Problem ▸
Search the entries below for "only". Report each line where it occurs.

━━━━━ Material for this exercise ━━━━━

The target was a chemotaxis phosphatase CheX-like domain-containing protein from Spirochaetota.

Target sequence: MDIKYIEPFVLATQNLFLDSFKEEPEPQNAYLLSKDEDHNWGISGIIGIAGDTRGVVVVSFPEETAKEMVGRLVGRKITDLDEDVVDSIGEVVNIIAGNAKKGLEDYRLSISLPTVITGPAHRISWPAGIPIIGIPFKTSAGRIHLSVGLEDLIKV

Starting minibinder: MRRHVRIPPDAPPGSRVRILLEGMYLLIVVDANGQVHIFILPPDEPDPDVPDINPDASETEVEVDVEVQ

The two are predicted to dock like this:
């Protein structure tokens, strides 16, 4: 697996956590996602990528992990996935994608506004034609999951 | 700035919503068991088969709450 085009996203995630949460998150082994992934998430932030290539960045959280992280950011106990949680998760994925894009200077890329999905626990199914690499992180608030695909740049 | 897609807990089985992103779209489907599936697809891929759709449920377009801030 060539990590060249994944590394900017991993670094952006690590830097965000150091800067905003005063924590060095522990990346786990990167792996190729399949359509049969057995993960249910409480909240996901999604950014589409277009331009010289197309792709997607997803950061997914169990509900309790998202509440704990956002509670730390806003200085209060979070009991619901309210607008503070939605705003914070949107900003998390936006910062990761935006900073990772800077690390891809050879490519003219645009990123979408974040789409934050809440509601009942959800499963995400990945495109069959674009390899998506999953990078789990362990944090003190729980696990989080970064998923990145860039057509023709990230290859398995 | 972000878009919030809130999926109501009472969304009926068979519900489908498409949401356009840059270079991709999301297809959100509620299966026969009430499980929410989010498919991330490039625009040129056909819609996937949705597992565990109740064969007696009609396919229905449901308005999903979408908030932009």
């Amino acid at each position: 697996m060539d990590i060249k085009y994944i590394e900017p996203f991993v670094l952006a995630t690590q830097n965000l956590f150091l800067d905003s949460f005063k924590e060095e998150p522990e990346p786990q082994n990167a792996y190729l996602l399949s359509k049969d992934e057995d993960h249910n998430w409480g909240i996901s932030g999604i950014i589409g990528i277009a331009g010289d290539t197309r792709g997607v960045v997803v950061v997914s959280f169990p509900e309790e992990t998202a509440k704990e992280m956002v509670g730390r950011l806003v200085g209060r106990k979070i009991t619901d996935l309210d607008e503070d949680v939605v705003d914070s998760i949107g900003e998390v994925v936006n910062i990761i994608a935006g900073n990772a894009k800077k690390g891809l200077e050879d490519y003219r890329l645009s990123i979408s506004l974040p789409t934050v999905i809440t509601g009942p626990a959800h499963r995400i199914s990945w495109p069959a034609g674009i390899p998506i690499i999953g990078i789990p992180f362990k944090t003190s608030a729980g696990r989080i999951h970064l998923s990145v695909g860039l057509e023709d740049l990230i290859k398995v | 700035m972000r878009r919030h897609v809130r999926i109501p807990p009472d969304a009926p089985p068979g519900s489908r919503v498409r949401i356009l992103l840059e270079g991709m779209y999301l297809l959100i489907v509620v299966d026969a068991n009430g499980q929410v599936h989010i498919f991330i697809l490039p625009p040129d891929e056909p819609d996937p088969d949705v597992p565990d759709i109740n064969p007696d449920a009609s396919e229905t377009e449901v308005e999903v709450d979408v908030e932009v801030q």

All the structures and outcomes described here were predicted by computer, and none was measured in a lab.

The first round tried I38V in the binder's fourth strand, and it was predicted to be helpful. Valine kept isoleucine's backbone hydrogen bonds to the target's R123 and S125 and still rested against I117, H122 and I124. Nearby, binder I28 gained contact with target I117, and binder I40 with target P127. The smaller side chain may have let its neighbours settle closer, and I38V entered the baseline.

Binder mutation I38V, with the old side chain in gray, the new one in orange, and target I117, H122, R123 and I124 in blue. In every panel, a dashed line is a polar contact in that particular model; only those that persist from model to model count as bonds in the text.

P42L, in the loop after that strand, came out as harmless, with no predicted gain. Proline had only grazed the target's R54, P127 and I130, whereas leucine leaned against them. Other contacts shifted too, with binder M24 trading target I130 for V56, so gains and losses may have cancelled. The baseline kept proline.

━━━━━

Result of the exercise ▸
Binder mutation I38V, with the old side chain in gray, the new one in orange, and target I117, H122, R123 and I124 in blue. In every panel, a dashed line is a polar contact in that particular model; only those that persist from model to model count as bonds in the text.
P42L, in the loop after that strand, came out as harmless, with no predicted gain. Proline had only grazed the target's R54, P127 and I130, whereas leucine leaned against them. Other contacts shifted too, with binder M24 trading target I130 for V56, so gains and losses may have cancelled. The baseline kept proline.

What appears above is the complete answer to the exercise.